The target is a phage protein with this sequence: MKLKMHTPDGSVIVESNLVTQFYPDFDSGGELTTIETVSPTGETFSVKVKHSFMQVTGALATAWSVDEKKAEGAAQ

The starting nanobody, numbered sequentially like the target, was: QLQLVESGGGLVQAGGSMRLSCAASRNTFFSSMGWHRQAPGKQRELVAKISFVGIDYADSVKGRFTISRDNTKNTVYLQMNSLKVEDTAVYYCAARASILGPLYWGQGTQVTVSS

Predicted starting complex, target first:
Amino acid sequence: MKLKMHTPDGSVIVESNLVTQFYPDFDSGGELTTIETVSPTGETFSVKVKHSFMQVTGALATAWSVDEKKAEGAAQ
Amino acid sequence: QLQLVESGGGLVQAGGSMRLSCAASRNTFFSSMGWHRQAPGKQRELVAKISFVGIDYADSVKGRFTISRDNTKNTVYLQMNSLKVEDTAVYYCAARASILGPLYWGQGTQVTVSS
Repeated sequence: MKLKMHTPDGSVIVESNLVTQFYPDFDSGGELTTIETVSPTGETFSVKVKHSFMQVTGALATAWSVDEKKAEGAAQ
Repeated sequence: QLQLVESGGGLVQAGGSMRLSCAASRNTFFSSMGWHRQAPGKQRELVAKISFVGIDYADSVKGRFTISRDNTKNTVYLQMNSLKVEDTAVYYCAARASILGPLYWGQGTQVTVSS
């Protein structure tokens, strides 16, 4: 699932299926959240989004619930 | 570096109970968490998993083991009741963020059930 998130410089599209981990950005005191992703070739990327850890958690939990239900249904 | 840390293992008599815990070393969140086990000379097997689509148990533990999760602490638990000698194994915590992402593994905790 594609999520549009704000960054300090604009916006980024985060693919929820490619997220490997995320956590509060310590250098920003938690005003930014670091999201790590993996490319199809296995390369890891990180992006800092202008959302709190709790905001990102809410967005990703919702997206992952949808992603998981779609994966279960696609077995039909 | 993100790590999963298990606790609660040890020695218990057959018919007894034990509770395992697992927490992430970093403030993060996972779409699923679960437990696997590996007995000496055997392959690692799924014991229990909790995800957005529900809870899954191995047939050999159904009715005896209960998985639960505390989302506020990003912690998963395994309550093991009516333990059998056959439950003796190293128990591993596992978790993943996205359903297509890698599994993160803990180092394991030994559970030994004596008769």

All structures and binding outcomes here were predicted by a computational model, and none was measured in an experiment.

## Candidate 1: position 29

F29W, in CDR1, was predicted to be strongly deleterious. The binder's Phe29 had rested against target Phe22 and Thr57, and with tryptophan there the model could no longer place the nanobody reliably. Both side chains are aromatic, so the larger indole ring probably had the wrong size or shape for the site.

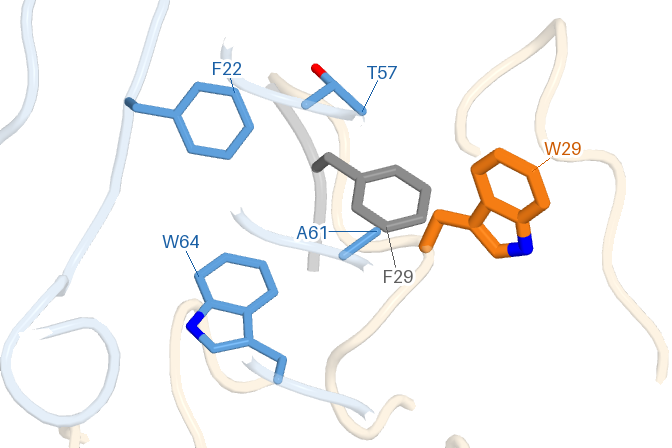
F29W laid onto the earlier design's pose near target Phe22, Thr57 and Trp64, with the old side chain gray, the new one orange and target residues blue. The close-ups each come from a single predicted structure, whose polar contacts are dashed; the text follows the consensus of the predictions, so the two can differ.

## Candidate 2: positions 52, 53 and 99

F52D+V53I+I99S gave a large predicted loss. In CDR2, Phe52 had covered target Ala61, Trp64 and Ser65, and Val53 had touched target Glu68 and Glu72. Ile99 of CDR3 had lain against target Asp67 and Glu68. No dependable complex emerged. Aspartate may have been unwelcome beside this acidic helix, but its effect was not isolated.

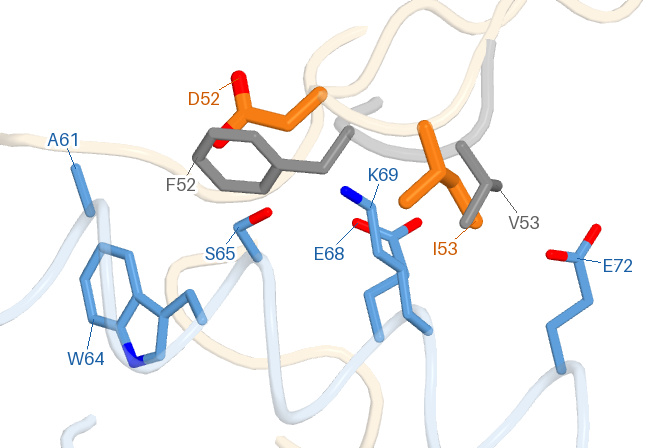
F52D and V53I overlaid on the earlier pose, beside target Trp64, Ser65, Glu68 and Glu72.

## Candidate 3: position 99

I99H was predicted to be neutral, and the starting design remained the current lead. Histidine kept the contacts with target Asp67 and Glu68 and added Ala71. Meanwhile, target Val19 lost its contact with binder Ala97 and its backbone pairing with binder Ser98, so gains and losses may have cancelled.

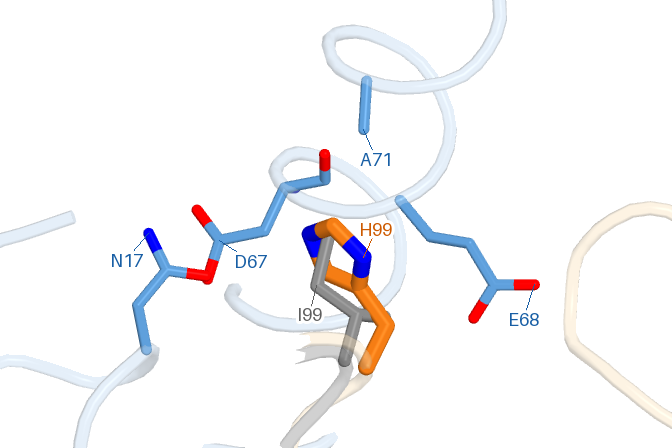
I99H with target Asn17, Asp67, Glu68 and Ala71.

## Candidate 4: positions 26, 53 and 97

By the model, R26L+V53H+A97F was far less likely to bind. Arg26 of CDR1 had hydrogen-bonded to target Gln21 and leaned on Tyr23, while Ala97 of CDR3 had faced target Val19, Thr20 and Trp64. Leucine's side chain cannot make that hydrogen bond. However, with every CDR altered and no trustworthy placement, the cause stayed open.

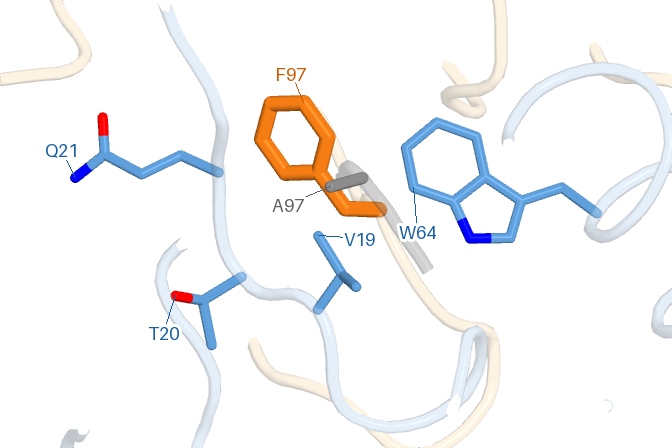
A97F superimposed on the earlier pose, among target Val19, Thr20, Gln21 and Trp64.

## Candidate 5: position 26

__________________________________________________

**AIM OF THE EXERCISE**
Omit the pictures; restate every entry word for word.

**SOLUTION TO THIS EXERCISE**
The target is a phage protein with this sequence: MKLKMHTPDGSVIVESNLVTQFYPDFDSGGELTTIETVSPTGETFSVKVKHSFMQVTGALATAWSVDEKKAEGAAQ

The starting nanobody, numbered sequentially like the target, was: QLQLVESGGGLVQAGGSMRLSCAASRNTFFSSMGWHRQAPGKQRELVAKISFVGIDYADSVKGRFTISRDNTKNTVYLQMNSLKVEDTAVYYCAARASILGPLYWGQGTQVTVSS

Predicted starting complex, target first:
Amino acid sequence: MKLKMHTPDGSVIVESNLVTQFYPDFDSGGELTTIETVSPTGETFSVKVKHSFMQVTGALATAWSVDEKKAEGAAQ
Amino acid sequence: QLQLVESGGGLVQAGGSMRLSCAASRNTFFSSMGWHRQAPGKQRELVAKISFVGIDYADSVKGRFTISRDNTKNTVYLQMNSLKVEDTAVYYCAARASILGPLYWGQGTQVTVSS
Repeated sequence: MKLKMHTPDGSVIVESNLVTQFYPDFDSGGELTTIETVSPTGETFSVKVKHSFMQVTGALATAWSVDEKKAEGAAQ
Repeated sequence: QLQLVESGGGLVQAGGSMRLSCAASRNTFFSSMGWHRQAPGKQRELVAKISFVGIDYADSVKGRFTISRDNTKNTVYLQMNSLKVEDTAVYYCAARASILGPLYWGQGTQVTVSS
């Protein structure tokens, strides 16, 4: 699932299926959240989004619930 | 570096109970968490998993083991009741963020059930 998130410089599209981990950005005191992703070739990327850890958690939990239900249904 | 840390293992008599815990070393969140086990000379097997689509148990533990999760602490638990000698194994915590992402593994905790 594609999520549009704000960054300090604009916006980024985060693919929820490619997220490997995320956590509060310590250098920003938690005003930014670091999201790590993996490319199809296995390369890891990180992006800092202008959302709190709790905001990102809410967005990703919702997206992952949808992603998981779609994966279960696609077995039909 | 993100790590999963298990606790609660040890020695218990057959018919007894034990509770395992697992927490992430970093403030993060996972779409699923679960437990696997590996007995000496055997392959690692799924014991229990909790995800957005529900809870899954191995047939050999159904009715005896209960998985639960505390989302506020990003912690998963395994309550093991009516333990059998056959439950003796190293128990591993596992978790993943996205359903297509890698599994993160803990180092394991030994559970030994004596008769």

All structures and binding outcomes here were predicted by a computational model, and none was measured in an experiment.

## Candidate 1: position 29

F29W, in CDR1, was predicted to be strongly deleterious. The binder's Phe29 had rested against target Phe22 and Thr57, and with tryptophan there the model could no longer place the nanobody reliably. Both side chains are aromatic, so the larger indole ring probably had the wrong size or shape for the site.

F29W laid onto the earlier design's pose near target Phe22, Thr57 and Trp64, with the old side chain gray, the new one orange and target residues blue. The close-ups each come from a single predicted structure, whose polar contacts are dashed; the text follows the consensus of the predictions, so the two can differ.

## Candidate 2: positions 52, 53 and 99

F52D+V53I+I99S gave a large predicted loss. In CDR2, Phe52 had covered target Ala61, Trp64 and Ser65, and Val53 had touched target Glu68 and Glu72. Ile99 of CDR3 had lain against target Asp67 and Glu68. No dependable complex emerged. Aspartate may have been unwelcome beside this acidic helix, but its effect was not isolated.

F52D and V53I overlaid on the earlier pose, beside target Trp64, Ser65, Glu68 and Glu72.

## Candidate 3: position 99

I99H was predicted to be neutral, and the starting design remained the current lead. Histidine kept the contacts with target Asp67 and Glu68 and added Ala71. Meanwhile, target Val19 lost its contact with binder Ala97 and its backbone pairing with binder Ser98, so gains and losses may have cancelled.

I99H with target Asn17, Asp67, Glu68 and Ala71.

## Candidate 4: positions 26, 53 and 97

By the model, R26L+V53H+A97F was far less likely to bind. Arg26 of CDR1 had hydrogen-bonded to target Gln21 and leaned on Tyr23, while Ala97 of CDR3 had faced target Val19, Thr20 and Trp64. Leucine's side chain cannot make that hydrogen bond. However, with every CDR altered and no trustworthy placement, the cause stayed open.

A97F superimposed on the earlier pose, among target Val19, Thr20, Gln21 and Trp64.

## Candidate 5: position 26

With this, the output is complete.